Bad weather is a problem in this holiday business. You feel – or I do anyway – personally responsible – when it rains or is unseasonably cold. Many guests expect perfect, sun-filled days. Some are in lush, green West Wales because their foreign holiday is not feasible or sensible this year. They’ve been locked in for months and their more exotic plans are just not going to happen this summer. And some visitors are here because they know us, have been here before and understand the vagaries of the UK climate.

I am aware of the emotional investment in a short break to the Welsh countryside. I want, in some small way, for a stay on our little farm to replenish these visitors after months of confinement. And I want them to appreciate what an amazing part of the UK we live in… Most do, I think.

Making longterm plans is impossible now. But today we’re making hay, with thunderclaps in the distance and the odd scary shower. This hay will feed our pampered pets for the winter. We have no illusions about being ‘real’ farmers.

It was stickiness in the extreme earlier. Even Miss Baxter looked worn out, overwhelmed by the heat, albeit in a languid feline kind of way. Two buzzards and a red kite circled above the farmyard this afternoon. The newly turned grass was obviously the draw, but, to us, it seemed as if they were waiting for one of us to drop.

Hay is being baled, despite late afternoon thunderclaps and fat globules of rain. The husband rang down earlier. ‘Get help,’ he said. ‘There’s more than we thought.’

It’ll be a late supper tonight.

A dragonfly

All four smalls were here yesterday morning; the mother of two of them was doing university work, but the parents of the other two had gone to see a funeral cortege and to watch the funeral remotely through zoom. Deaths are still occurring for other non C-19 reasons.

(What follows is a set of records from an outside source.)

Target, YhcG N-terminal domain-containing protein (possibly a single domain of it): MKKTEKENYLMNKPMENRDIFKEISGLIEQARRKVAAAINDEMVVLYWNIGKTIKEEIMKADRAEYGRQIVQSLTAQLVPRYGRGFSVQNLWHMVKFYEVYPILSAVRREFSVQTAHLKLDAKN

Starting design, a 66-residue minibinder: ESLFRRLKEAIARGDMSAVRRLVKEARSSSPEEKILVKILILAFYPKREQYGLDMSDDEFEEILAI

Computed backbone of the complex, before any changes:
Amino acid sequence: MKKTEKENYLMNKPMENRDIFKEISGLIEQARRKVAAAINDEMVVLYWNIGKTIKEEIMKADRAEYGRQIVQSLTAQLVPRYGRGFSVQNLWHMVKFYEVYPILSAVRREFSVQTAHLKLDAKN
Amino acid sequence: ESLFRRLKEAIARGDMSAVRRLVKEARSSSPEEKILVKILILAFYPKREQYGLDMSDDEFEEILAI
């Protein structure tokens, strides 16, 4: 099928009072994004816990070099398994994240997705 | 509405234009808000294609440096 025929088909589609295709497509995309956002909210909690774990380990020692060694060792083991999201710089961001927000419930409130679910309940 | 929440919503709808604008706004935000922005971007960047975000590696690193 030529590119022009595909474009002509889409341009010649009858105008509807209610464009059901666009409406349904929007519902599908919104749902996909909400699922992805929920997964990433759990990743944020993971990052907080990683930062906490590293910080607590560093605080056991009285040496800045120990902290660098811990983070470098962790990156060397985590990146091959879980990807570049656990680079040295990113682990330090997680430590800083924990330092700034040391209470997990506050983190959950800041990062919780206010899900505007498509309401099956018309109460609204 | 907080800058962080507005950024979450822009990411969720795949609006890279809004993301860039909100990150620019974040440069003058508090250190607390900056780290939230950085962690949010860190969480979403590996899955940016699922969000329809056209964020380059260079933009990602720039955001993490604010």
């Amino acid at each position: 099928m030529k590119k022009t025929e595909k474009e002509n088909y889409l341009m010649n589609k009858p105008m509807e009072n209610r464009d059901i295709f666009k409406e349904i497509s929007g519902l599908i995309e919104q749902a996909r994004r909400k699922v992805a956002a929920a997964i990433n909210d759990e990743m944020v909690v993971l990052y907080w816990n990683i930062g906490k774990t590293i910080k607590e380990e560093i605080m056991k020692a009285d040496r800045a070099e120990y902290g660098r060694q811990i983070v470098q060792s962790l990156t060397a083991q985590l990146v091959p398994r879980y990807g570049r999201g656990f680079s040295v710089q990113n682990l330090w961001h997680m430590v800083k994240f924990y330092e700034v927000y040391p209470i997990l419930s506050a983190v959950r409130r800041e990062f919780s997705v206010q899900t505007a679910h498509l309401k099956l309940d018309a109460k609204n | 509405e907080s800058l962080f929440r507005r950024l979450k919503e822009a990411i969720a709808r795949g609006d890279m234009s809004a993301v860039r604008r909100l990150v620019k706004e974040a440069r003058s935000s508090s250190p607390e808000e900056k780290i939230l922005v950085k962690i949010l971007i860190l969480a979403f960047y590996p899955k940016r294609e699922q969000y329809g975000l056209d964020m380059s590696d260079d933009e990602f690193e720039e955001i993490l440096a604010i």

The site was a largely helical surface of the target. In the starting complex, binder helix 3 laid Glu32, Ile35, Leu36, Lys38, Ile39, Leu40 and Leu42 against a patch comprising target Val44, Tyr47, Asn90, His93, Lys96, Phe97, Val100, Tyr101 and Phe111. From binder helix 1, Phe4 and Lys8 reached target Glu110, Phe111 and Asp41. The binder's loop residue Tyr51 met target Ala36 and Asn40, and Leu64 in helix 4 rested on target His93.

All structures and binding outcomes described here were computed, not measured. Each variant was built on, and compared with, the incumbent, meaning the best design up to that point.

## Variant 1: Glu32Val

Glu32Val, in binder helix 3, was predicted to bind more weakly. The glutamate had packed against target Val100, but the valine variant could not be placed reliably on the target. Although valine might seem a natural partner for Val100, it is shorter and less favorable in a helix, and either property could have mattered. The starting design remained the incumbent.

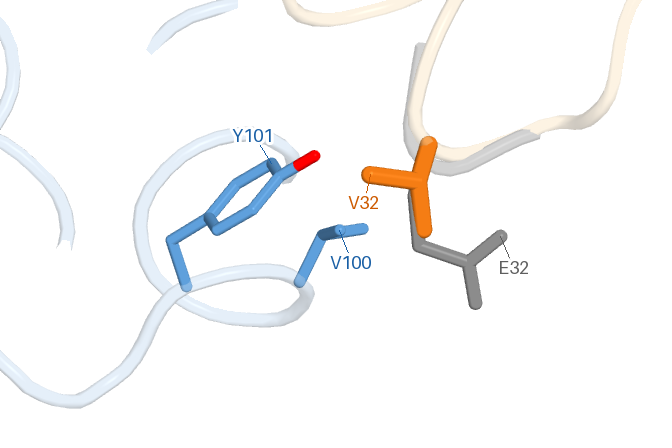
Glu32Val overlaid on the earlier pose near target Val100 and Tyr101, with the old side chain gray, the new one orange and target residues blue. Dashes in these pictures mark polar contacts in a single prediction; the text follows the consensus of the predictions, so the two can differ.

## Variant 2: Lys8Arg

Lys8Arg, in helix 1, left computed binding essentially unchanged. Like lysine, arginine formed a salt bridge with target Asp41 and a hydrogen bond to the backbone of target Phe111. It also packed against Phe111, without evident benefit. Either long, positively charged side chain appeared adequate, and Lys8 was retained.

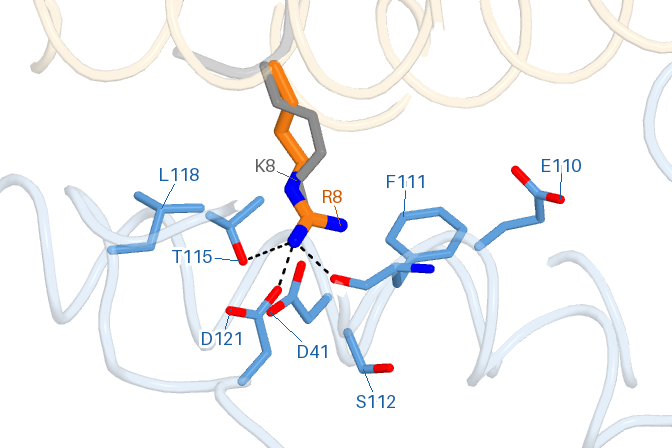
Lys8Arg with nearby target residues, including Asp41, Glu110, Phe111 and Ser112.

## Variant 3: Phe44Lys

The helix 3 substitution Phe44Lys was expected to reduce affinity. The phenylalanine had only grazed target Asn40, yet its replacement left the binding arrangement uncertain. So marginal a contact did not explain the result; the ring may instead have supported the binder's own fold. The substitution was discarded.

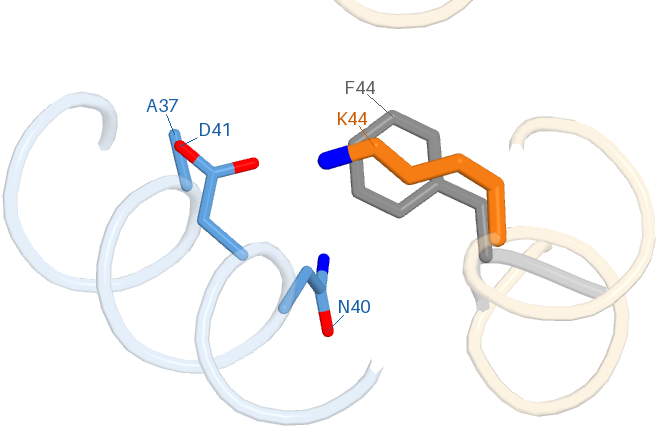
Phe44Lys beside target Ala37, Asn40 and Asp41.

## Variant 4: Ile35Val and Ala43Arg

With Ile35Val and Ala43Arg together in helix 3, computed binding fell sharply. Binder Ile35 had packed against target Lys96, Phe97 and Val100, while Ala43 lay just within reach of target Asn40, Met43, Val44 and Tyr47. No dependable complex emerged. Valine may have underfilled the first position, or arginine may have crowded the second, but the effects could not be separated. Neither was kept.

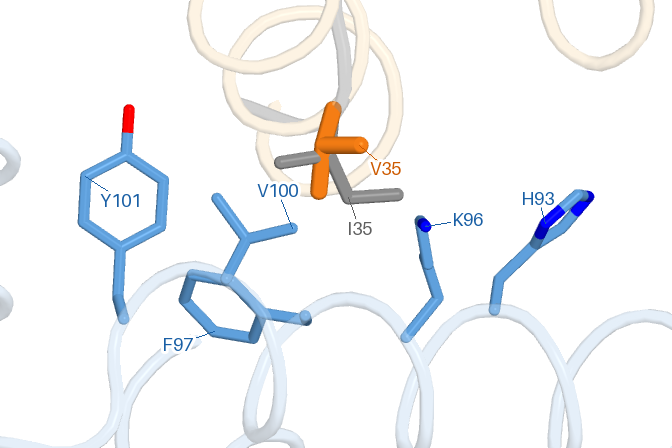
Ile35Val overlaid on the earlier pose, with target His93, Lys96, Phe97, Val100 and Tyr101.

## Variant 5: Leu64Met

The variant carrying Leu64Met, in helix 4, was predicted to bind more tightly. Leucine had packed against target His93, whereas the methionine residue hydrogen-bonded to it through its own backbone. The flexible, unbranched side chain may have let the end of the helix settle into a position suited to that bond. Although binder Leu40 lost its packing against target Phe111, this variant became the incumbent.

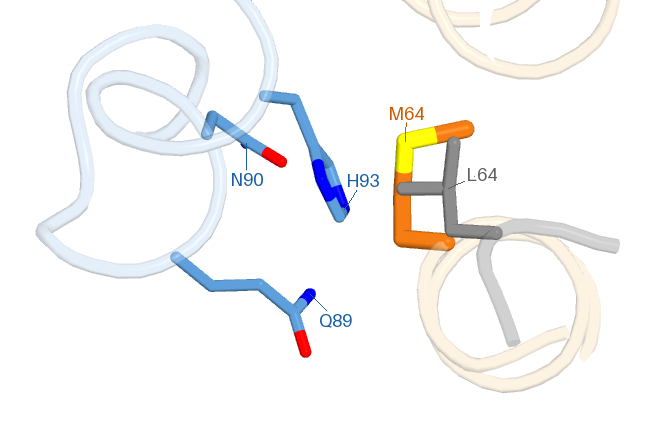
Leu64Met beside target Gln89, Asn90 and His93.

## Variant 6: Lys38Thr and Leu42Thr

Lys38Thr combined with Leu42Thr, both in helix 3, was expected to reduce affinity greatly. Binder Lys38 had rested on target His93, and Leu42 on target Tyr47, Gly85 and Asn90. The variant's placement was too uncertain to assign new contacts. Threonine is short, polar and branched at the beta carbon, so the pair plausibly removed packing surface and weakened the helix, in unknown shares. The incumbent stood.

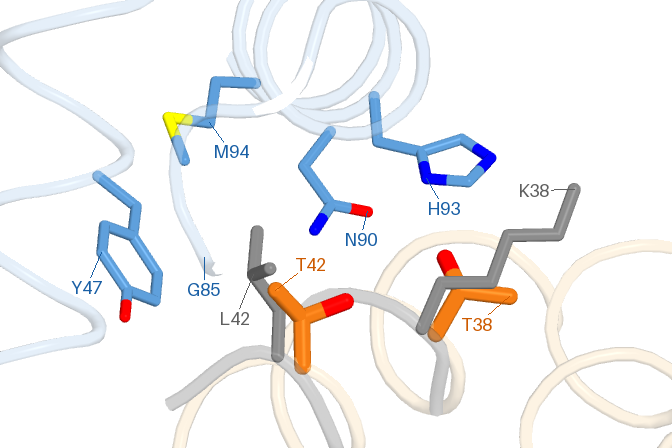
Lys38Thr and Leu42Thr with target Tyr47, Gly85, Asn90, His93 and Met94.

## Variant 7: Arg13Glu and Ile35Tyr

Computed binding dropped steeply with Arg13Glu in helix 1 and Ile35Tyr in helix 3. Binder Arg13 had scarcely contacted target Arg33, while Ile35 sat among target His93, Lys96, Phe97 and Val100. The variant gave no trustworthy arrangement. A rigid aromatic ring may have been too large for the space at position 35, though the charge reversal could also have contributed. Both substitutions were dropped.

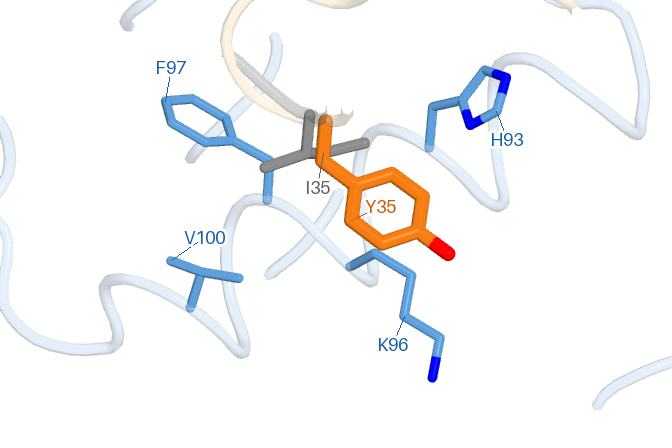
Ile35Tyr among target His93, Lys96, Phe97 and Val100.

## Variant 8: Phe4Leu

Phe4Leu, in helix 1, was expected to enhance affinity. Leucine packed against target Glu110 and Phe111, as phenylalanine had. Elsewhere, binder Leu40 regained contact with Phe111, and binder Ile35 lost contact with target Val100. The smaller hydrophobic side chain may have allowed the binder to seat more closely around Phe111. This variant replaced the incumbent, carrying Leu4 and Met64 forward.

This was a tragic road accident which has left children fatherless. Technology broke down nine minutes into the service.

It felt more like a blustery March day than late June. We all went for a walk before the weather broke – grey clouds were looming. First stop – the horses, who are currently number one attraction for the children. Despite their size, they are much less skittish and unpredictable than the donkeys. And then we walked the fields – a route not taken in nearly two weeks, as the recently deceased spaniel was too frail to walk it in his last few days.

In that fortnight we’ve had ideal growing conditions for brambles. The only way to get through in places was bearing sticks. The smalls enjoyed this. Creatures abounded – birds, butterflies, ladybirds (that eternally entertaining spot-counting exercise), assorted little bugs and beetles and the most extraordinarily-sized dragonfly, which kept us company for a while. When we googled later, it looked like we’d seen a golden-ringed dragonfly.

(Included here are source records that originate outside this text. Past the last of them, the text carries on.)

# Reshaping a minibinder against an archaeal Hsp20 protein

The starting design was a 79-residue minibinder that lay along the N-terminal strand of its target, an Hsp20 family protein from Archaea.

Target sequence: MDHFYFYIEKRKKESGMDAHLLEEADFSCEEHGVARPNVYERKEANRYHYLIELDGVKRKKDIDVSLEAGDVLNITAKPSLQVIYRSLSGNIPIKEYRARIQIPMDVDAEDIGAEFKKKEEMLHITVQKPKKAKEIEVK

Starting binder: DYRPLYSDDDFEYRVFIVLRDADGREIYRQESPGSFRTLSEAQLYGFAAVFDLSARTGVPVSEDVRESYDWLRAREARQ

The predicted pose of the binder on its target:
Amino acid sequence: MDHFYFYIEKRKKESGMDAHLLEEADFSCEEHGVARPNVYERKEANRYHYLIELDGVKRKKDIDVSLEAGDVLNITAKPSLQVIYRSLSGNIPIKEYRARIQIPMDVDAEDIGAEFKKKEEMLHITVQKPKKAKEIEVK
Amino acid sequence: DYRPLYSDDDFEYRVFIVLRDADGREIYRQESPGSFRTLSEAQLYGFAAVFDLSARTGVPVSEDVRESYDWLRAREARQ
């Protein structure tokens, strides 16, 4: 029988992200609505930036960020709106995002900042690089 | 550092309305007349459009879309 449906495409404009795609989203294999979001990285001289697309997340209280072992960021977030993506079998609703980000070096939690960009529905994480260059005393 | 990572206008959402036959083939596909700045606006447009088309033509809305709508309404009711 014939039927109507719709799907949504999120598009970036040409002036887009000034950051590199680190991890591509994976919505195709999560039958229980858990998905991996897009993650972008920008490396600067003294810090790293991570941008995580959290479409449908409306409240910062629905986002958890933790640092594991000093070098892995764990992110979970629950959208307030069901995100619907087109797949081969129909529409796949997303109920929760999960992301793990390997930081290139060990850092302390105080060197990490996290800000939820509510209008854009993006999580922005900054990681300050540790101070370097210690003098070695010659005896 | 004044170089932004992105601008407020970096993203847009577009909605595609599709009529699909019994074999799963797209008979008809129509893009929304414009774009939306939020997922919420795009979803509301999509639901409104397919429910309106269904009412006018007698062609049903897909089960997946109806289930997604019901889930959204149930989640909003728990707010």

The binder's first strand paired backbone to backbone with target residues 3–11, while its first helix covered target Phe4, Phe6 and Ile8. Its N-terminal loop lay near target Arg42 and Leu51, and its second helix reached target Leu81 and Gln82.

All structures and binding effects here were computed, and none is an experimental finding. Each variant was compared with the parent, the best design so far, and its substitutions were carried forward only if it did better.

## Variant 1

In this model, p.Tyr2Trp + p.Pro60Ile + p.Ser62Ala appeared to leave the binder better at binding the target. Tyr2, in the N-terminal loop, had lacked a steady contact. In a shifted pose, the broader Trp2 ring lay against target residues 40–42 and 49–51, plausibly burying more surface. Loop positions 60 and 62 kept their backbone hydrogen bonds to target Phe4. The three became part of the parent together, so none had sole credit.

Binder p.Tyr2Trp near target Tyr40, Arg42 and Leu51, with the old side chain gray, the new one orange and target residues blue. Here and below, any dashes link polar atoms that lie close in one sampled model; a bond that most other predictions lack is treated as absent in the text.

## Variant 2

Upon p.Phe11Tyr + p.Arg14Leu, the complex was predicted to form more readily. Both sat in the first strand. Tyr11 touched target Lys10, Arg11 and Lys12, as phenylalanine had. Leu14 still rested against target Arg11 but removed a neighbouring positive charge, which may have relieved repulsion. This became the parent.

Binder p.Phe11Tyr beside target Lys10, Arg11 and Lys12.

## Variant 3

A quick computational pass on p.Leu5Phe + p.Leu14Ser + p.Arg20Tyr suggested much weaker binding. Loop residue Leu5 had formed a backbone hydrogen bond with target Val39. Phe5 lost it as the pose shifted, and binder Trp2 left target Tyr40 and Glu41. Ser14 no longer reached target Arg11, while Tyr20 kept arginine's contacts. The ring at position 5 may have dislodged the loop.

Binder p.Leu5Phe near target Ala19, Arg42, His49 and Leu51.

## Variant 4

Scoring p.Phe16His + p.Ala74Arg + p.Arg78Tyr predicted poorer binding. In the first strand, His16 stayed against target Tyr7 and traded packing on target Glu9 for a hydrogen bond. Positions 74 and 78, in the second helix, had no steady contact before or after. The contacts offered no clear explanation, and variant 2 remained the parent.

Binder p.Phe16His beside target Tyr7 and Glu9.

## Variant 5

Technology here is finally improving after almost a week of at first patchy and then no mobile coverage. Fortunately, we have an office landline and a second internet connection through a different provider, so we weren’t totally cut off. But it was extremely frustrating while it lasted. My work computer has yet to be moved back to the farm office from the kitchen table.

There are other concerns, irritations and difficulties right now – a lot to do with communications from government. Announcing changes without having thought through the detail. Basic stuff really. Why should this surprise me?

As often happens, I found myself delving further into dragonfly territory. I started with Tennyson’s little poem, (barely clocked before), and then moved on to dragonfly eating habits. A dragonfly has a prodigious appetite, consuming its own weight in insects in 30 minutes. It’s carnivorous, and sometimes cannibalistic. Its wings typically beat 30 times per second, compared to an average bee speed of 300 beats per second. Despite lack of speed, the dragonfly is the strongest flyer in the insect world – its strength enabling it to hover even in strong headwinds. A thought to hold onto for a moment.